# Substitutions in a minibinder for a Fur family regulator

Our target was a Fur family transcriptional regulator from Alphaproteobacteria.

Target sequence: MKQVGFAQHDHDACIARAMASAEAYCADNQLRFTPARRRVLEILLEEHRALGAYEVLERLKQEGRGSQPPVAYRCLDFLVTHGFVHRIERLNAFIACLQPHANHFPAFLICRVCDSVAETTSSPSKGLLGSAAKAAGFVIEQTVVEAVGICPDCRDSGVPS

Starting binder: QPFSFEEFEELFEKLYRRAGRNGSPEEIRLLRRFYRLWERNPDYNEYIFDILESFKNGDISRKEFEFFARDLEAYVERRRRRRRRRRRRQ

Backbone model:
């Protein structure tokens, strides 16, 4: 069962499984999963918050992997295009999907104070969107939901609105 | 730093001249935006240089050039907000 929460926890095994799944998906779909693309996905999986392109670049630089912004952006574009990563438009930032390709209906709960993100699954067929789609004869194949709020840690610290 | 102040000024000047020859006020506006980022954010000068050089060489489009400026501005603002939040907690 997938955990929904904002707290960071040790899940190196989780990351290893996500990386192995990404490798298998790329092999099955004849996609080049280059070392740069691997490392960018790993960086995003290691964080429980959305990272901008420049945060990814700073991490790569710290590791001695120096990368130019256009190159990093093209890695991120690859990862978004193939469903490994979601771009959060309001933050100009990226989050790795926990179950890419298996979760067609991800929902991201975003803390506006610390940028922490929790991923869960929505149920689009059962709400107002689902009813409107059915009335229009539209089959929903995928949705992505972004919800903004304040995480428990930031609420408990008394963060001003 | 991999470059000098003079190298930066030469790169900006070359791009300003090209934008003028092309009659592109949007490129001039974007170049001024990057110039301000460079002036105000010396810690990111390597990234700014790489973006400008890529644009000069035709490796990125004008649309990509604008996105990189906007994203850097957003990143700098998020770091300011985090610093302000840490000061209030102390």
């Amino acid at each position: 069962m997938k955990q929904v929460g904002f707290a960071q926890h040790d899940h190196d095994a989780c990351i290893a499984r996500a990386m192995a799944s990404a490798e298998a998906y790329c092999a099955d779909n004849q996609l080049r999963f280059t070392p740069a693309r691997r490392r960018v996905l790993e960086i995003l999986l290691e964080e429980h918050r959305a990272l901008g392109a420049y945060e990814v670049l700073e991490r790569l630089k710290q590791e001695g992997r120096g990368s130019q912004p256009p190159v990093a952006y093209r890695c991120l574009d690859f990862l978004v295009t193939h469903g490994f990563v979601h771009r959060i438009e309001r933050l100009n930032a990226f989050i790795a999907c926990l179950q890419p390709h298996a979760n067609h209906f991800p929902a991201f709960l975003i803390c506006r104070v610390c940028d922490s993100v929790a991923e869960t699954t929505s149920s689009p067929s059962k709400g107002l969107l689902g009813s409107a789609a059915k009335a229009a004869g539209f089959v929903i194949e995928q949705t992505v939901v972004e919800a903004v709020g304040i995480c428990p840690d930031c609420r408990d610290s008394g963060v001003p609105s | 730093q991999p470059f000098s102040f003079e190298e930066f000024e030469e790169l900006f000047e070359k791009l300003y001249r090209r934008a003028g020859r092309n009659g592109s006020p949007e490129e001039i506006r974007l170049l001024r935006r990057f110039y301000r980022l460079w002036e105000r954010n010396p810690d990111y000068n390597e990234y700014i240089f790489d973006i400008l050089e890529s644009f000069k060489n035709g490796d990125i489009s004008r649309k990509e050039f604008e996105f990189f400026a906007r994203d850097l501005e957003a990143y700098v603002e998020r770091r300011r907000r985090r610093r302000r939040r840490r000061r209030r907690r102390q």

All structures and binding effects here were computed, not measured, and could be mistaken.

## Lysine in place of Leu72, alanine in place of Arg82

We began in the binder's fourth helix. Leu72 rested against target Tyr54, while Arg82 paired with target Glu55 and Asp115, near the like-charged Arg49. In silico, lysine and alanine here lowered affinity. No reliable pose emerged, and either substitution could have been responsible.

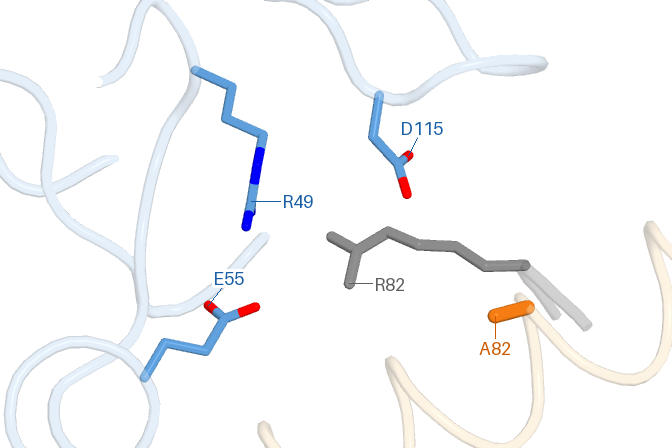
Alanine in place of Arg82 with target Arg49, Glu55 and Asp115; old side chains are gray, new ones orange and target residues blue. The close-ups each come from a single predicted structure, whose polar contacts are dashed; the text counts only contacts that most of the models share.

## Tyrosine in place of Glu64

→ Problem description
Give the number of lines in the listing that hold the word "regulator", with no other words.

→ Written response
2